## WORK TO COMPLETE
The stretch wanted below opens at the line containing "## Trial 3: L25V" and closes at the line containing "## Trial 5: P3A". Please return it exactly, with no other lines.

(RECORDS SHOWN Opens)

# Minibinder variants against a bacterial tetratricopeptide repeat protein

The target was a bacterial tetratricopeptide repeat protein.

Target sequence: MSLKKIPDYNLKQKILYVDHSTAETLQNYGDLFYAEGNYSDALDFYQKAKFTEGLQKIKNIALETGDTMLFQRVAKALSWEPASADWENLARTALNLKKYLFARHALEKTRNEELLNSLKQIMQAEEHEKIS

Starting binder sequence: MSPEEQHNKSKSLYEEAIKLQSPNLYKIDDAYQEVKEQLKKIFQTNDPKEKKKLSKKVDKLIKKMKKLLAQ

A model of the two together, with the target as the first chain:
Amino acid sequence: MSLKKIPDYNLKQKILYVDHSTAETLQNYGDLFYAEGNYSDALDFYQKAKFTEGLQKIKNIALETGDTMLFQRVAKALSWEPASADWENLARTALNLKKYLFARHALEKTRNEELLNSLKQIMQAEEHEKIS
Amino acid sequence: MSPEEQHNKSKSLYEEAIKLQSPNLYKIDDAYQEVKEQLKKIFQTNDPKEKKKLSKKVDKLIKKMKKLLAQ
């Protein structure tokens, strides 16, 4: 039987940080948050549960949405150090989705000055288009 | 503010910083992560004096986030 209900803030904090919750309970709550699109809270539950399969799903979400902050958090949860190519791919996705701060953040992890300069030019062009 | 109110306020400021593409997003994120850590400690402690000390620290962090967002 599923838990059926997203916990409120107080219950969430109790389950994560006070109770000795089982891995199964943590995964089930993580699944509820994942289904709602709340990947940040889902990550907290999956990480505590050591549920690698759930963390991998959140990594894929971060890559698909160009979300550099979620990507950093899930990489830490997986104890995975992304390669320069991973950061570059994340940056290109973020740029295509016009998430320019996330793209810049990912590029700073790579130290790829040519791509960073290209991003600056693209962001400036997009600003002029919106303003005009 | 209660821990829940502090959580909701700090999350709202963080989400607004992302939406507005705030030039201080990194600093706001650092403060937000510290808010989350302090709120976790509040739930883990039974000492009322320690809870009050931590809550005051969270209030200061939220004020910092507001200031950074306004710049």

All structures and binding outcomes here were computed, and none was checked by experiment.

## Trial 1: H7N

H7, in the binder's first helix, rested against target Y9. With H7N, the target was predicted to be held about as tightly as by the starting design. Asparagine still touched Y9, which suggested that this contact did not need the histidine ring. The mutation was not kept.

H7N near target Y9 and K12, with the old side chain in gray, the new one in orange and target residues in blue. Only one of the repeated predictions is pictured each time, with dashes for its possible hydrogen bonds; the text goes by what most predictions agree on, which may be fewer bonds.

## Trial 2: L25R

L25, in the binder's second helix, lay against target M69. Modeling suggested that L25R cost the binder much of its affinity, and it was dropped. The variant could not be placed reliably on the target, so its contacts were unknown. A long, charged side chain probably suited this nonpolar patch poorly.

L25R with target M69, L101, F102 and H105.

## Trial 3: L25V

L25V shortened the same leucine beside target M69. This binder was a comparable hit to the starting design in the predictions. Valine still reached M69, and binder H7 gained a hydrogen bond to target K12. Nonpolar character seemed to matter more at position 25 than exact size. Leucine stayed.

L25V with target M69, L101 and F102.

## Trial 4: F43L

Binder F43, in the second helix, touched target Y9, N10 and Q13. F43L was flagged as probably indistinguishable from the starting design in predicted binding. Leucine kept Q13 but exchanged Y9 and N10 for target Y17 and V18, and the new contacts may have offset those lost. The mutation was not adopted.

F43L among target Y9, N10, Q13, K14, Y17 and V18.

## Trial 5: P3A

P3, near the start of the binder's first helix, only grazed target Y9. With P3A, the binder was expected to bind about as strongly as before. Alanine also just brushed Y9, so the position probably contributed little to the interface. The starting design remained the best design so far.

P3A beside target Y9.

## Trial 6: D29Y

(RECORDS SHOWN Closes)

## ANSWER SPACE
## Trial 3: L25V

L25V shortened the same leucine beside target M69. This binder was a comparable hit to the starting design in the predictions. Valine still reached M69, and binder H7 gained a hydrogen bond to target K12. Nonpolar character seemed to matter more at position 25 than exact size. Leucine stayed.

L25V with target M69, L101 and F102.

## Trial 4: F43L

Binder F43, in the second helix, touched target Y9, N10 and Q13. F43L was flagged as probably indistinguishable from the starting design in predicted binding. Leucine kept Q13 but exchanged Y9 and N10 for target Y17 and V18, and the new contacts may have offset those lost. The mutation was not adopted.

F43L among target Y9, N10, Q13, K14, Y17 and V18.

## Trial 5: P3A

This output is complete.